Shibori

In den 70ern und 90ern war Batik sehr beliebt. Eines der bekanntesten Motive ist das klassische Kreismuster, das durch Abbinden von Stoff entsteht. Der neueste Trend heisst Shibori und stammt aus Japan.

Wir leben in einer Wegwerfgesellschaft. Wir «entsorgen» nicht nur Lebensmittel, die noch essbar wären, wir trennen uns auch von allerlei Krimskrams, den wir nicht mehr zu benötigen meinen. Dazu gehören nicht nur Kleider, sondern auch Kissenbezüge, Vorhänge, Duvets oder Küchentüchlein. Wie wäre es, wenn wir diese Textilien wieder aufpeppen und ihnen ein neues, frisches, modernes Aussehen geben würden?
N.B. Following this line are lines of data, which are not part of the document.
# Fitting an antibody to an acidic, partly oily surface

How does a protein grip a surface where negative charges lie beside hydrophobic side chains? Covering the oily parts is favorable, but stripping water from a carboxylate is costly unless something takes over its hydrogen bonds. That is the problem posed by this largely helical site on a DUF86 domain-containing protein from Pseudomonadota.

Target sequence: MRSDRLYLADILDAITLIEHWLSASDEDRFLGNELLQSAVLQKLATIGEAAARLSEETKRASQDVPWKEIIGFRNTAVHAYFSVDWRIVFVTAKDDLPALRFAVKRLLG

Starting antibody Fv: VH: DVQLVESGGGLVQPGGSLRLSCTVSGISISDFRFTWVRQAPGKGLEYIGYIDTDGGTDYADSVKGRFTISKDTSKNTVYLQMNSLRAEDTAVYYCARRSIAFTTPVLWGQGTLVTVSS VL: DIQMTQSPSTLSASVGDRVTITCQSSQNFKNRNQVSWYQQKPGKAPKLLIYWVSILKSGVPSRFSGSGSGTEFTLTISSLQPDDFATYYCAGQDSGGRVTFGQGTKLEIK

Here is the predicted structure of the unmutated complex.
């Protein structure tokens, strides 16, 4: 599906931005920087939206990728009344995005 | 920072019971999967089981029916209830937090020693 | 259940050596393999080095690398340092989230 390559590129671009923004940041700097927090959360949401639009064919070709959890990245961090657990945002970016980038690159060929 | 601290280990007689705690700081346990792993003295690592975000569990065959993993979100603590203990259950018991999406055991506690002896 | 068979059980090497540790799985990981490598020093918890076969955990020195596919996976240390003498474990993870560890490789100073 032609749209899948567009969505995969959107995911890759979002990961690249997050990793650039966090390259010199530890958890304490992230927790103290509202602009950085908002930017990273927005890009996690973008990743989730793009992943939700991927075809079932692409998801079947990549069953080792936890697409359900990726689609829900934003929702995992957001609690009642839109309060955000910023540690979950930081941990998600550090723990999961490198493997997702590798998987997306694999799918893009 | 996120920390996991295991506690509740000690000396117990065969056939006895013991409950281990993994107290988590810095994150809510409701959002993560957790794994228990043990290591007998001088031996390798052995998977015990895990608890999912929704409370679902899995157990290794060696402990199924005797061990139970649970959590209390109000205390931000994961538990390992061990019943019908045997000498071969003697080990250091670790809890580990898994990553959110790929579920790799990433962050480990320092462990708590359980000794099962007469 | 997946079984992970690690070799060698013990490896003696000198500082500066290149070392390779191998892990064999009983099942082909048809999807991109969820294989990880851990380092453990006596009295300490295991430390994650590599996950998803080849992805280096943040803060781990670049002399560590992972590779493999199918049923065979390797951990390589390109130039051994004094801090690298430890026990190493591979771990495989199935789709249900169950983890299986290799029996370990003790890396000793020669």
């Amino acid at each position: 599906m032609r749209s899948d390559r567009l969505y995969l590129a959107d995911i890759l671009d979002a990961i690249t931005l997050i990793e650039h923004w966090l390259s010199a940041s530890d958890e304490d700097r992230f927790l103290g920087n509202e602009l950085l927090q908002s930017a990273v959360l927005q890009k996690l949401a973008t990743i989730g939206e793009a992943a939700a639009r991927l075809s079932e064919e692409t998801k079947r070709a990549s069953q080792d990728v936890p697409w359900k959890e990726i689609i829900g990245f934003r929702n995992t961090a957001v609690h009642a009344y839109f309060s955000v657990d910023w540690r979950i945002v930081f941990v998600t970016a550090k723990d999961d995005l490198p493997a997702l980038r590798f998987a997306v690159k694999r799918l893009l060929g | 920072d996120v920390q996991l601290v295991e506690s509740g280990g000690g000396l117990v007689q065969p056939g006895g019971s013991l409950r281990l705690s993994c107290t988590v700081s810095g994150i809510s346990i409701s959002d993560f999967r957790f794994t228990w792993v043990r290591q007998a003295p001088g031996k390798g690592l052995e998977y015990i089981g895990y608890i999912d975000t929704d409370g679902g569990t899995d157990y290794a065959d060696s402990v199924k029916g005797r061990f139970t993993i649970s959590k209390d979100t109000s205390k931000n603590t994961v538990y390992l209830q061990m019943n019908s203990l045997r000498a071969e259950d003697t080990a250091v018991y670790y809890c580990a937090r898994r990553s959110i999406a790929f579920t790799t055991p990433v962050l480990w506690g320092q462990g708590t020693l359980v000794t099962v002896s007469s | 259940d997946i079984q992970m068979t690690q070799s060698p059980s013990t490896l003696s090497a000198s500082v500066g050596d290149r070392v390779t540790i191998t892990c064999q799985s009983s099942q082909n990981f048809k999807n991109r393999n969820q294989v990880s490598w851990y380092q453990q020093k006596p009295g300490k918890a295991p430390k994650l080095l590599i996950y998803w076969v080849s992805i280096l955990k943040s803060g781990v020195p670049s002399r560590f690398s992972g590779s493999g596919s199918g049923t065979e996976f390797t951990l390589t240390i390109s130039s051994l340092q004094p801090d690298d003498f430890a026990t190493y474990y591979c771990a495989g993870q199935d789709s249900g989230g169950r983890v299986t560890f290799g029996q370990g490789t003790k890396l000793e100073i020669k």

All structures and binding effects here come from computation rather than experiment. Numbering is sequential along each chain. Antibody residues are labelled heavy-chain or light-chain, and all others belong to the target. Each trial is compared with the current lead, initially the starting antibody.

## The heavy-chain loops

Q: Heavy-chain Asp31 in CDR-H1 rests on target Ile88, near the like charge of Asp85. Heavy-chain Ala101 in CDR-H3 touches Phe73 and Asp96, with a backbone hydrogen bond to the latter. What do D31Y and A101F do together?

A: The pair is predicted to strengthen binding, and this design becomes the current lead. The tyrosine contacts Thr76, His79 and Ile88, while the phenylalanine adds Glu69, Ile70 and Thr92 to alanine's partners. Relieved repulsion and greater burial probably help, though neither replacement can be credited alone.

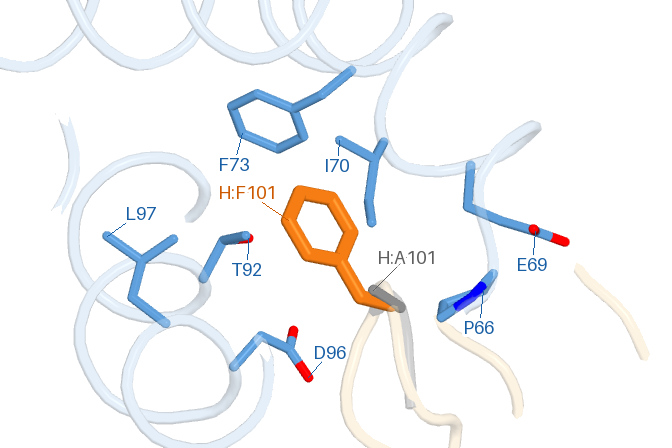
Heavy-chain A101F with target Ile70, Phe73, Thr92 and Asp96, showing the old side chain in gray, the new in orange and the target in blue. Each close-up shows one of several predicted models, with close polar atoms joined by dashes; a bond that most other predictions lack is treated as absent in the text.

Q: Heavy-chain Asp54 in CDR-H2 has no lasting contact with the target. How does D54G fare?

Zum Beispiel mit der Shibori-Technik. Shibori war in Japan im 6. Jahrhundert die Lösung für jene Leute, die sich nicht häufig neue Kleidung leisten konnten und daher mit Stofffarbe neue Effekte auf alten Kleidern erzielten. Heute werden nicht nur Kleider, sondern auch Wohnobjekte und Papier in Farbe getaucht. Bei Shibori entstehen durch Falten, Abbinden, Knoten und Nähen verschiedene Muster wie Kreise, Quadrate und Linien auf dem Stoff. Je nach Art der Faltung und Abbindung sowie der Stärke des Zusammendrückens gelangt die Farbe (am besten geeignet ist Indigo) an diesen Stellen nicht in den Stoff. Indem man Holzplättchen, Knöpfe oder Murmeln in die Faltung einbindet, entstehen weitere Muster.

Im Internet findet man diverse Hinweise zur Shibori-Technik und das dafür benötigte Material.